= Kiltinan Castle =

Castle in County Tipperary, Ireland

Kiltinan Castle is a castle near Fethard, County Tipperary, Ireland.

==History and architecture==
Kiltinan is one of the oldest inhabited castles in Ireland, having been built in the thirteenth century. The castle stands upon an eminence of limestone rock and overlooks the Clashawley River.

Features of the castle demesne include the castellated gateway at its main entrance, its dovecote (pigeon house) which dates from the fifteenth century, its Sheila-na-Gig stone, and its pet graveyard, which dates to the early twentieth century.

==Owners==
The first known inhabitants were the Butler family, of the branch which held the title Baron Dunboyne, and it was held by them until the 17th century, during the Cromwellian invasion into Ireland when the castle was attacked by Cromwell on 13 February 1650.

Following the bombardment, Kiltinan was extensively remodelled by the Cooke family in the eighteenth and nineteenth centuries.

The castle was first established as a racehorse stud farm in 1918, when it was bought by Capt.

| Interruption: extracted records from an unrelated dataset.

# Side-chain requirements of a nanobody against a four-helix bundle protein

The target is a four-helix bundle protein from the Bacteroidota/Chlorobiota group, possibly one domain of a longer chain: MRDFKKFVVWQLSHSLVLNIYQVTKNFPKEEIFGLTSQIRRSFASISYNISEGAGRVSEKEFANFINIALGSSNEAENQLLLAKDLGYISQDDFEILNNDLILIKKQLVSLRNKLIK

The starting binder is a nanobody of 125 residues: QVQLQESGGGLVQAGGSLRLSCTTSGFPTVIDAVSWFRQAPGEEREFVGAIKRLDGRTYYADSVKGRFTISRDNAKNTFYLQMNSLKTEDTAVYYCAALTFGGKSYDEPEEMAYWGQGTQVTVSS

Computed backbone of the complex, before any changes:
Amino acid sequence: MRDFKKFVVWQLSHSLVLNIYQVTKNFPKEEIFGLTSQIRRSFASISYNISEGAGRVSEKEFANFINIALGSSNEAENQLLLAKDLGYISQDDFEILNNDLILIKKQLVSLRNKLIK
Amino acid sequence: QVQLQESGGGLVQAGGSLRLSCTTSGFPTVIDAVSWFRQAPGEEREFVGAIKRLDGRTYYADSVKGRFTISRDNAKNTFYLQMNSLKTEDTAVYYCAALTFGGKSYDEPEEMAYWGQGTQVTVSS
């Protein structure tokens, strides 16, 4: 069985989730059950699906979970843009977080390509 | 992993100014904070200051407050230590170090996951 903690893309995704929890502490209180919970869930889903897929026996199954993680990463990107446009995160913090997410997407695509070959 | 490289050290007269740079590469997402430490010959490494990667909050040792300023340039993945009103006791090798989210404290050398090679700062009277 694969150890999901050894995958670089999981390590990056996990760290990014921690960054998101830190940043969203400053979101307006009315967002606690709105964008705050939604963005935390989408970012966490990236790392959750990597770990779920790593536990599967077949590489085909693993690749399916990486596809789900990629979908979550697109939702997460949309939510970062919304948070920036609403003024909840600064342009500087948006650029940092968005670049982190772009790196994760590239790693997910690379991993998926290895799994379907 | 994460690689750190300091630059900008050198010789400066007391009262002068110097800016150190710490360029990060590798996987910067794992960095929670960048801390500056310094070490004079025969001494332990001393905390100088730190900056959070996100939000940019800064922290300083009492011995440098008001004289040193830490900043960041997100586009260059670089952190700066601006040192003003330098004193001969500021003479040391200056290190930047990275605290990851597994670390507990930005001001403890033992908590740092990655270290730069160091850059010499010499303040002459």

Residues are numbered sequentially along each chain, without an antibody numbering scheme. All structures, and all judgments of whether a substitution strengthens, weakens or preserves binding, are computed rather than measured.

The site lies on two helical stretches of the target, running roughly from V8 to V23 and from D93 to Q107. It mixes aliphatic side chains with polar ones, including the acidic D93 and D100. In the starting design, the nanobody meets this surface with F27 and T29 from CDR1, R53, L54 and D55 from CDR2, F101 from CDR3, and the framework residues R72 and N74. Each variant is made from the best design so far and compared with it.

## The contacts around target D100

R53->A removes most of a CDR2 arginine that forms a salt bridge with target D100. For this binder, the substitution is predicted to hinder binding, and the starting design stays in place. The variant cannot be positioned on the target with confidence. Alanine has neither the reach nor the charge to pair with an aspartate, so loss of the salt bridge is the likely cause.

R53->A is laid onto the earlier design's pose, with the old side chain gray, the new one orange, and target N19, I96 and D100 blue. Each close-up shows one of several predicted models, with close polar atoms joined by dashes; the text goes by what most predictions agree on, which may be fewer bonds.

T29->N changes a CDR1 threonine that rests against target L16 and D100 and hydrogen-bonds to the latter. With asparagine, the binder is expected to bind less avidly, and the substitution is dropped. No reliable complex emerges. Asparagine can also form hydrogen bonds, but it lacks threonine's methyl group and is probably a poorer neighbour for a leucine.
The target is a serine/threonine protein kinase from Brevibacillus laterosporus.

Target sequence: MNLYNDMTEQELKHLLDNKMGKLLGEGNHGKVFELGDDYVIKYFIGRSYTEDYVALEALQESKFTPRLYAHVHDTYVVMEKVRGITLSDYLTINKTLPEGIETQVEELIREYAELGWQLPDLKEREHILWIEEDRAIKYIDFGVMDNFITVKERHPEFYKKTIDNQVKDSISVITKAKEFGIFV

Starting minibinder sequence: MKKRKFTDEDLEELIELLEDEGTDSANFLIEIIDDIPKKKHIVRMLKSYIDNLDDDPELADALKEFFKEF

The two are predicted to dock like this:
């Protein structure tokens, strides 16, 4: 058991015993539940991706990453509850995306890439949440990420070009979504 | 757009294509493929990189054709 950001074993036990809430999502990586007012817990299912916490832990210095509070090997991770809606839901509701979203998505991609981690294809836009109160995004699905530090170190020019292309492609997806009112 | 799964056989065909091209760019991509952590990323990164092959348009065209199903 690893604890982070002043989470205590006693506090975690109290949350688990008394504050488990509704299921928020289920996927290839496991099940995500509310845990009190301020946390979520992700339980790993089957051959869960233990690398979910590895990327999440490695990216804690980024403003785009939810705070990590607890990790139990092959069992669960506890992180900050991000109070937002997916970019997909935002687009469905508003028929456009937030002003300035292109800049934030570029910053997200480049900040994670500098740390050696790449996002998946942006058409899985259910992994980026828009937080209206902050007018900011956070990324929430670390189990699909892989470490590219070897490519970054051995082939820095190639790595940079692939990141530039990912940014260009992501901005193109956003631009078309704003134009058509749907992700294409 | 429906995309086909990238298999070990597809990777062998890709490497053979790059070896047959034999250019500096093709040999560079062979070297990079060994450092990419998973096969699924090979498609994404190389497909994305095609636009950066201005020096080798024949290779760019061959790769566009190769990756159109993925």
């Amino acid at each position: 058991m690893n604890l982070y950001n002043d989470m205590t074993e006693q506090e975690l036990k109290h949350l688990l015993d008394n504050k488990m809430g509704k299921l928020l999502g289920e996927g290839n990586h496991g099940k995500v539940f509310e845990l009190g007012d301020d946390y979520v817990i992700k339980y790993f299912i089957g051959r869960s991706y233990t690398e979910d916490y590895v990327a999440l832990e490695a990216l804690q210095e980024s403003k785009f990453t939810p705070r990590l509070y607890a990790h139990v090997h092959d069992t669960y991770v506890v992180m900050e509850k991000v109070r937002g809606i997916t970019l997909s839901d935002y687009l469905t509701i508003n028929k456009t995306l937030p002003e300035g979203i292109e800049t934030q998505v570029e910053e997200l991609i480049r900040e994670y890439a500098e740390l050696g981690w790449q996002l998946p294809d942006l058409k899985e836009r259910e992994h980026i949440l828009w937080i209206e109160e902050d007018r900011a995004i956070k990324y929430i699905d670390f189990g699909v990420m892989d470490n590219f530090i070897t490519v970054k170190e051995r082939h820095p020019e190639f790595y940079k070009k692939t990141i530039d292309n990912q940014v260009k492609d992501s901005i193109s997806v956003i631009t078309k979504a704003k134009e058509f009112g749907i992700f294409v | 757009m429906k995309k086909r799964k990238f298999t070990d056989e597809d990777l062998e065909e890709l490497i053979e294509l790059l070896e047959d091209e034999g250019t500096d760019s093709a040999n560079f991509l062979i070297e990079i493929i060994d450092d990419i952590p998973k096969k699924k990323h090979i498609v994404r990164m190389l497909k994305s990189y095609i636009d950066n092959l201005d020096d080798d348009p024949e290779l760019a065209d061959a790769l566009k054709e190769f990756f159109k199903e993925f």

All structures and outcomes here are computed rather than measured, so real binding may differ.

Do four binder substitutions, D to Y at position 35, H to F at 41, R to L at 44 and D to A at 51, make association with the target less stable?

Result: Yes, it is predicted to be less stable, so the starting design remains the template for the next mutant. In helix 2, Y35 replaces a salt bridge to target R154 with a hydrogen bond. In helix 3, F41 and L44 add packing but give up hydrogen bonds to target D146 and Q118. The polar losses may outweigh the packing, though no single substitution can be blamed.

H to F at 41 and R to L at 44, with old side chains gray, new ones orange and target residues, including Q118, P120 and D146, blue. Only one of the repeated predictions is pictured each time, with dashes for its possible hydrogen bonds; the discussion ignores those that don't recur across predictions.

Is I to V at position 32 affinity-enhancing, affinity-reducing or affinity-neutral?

F.J.B. De Sales La Terriere, M.F.H. Although he was a British army officer, the castle was then a safe-house for the IRA during the Irish War of Independence and Kiltinan sometimes provided hospitality for British officers and fugitive rebels in turn. The captain's wife Joan de Sales La Terriere was a well-known horsewoman and socialite.

The stud farm which is attached to the castle is now run by Madeleine Gurdon, the wife of Andrew Lloyd Webber. She also runs the associated establishment in England, Watership Down Stud.